With a long day on top of an already long week, we decided to head back across the border at Niagara rather than go through Canada and down into Vermont.
Burnt out, dirty, tired, but happy as we’d been all summer, we made the 14+ hour drive from Toronto to Orono, Maine, rolling into the driveway at 6 am.
We covered over 1,600 miles, went through four states and two countries, saw countless amazing things, and slept in a few too many parking lots.
Overall I think we both got what we wanted out of this trip. We made a huge, lasting memory together. We didn’t snap at each other once even though these kinds of nitty gritty trips make it easy to. We saw, did, and experienced more in this one week on the road than we have all summer through all the tough jobs and shifty folks we’ve had to deal with as we try to find our way towards our van trip.

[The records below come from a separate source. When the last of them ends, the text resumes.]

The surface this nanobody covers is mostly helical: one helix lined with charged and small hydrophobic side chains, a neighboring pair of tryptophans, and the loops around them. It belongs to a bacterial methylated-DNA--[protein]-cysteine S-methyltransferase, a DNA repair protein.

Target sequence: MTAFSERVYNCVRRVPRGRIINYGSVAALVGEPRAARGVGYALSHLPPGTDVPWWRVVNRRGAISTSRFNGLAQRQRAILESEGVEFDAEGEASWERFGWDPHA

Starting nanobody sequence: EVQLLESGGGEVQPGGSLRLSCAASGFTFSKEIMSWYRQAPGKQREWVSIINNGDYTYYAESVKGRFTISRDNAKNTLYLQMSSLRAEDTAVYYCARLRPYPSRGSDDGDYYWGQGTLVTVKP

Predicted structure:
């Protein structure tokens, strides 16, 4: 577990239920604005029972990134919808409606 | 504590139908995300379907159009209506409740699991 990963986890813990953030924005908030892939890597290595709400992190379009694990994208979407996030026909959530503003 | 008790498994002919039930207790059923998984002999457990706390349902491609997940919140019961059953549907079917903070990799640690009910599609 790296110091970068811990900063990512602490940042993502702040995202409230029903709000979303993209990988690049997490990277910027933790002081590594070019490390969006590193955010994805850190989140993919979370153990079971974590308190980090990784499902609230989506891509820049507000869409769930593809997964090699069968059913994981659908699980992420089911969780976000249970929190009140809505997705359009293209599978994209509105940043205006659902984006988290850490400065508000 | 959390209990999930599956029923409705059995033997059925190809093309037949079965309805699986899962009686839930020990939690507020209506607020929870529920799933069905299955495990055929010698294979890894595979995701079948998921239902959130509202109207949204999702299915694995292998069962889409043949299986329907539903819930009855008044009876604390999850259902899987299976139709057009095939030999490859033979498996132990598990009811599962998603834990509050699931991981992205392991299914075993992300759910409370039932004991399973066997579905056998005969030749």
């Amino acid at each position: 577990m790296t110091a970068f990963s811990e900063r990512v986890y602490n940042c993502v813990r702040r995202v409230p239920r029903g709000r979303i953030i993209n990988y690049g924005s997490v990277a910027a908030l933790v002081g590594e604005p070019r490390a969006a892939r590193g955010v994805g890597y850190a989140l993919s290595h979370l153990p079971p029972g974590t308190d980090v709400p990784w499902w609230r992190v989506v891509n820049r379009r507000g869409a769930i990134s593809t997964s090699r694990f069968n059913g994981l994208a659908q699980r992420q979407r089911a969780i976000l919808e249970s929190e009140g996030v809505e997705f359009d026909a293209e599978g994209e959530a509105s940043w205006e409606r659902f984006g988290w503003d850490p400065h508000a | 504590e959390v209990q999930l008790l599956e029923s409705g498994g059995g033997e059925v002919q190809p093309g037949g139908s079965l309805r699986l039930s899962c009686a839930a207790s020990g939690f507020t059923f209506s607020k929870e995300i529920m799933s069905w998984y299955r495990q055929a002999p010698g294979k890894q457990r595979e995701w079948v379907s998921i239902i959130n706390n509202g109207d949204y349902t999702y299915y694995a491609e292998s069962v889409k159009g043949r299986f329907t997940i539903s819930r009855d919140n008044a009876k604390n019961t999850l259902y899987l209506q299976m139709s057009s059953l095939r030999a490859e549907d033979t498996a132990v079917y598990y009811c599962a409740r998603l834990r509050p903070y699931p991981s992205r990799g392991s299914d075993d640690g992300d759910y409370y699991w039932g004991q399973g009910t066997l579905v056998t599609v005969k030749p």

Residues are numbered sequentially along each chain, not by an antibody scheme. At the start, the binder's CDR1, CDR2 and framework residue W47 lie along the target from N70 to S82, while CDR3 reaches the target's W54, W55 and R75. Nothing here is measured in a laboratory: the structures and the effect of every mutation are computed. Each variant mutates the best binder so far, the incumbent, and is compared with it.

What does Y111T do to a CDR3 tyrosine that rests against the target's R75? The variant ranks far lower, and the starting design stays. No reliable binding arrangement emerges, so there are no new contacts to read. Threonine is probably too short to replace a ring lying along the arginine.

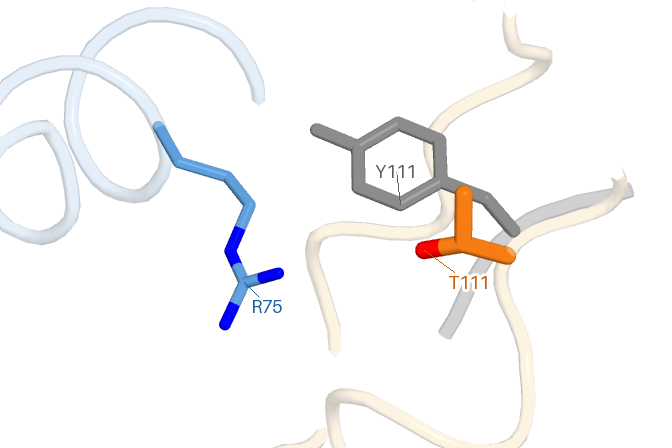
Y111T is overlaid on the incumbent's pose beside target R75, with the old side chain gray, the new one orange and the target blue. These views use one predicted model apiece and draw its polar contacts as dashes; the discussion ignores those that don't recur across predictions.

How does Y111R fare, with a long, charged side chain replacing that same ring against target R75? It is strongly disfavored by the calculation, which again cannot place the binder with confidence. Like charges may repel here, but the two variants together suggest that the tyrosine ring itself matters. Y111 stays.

The best thing is, the most fun wasn’t in a zoo or a museum or any attraction. It was trying to figure out how to cuddle in the back of a tiny Trailblazer. Or singing at the top of lungs together for an hour straight. Or eating mac and cheese together on the nights where we didn’t get a free buffet. Or bumming it in a Starbucks, stealing wifi and playing computer games together. Or simply brushing our teeth after some bleary eyed stumbling into the Walmart bathroom at 6 am. Or driving through the night while Colleen sleeps in the passenger seat, while I listen to some history podcast to keep me awake, and I realize that few times have I ever been happier than driving somewhere through Western New England in the middle of the night.
I have a great road trip partner and the best life partner. Road trips don’t make us a better couple or partnership, but it really does bring out the things that make us work well together like nothing but stripping your life down to bare bones can. And in our typical fashion, the day after we got home and slept for twelve hours, we were already planning our next adventure together.
For now, we’ve been resting and working on Vansel. We have some pretty awesome jobs lined up for this fall. The van looks great. And I think we can say that in the end, this summer will be about this America-Canada road trip when we look back in a few years and nothing else. Which is just the way we like it.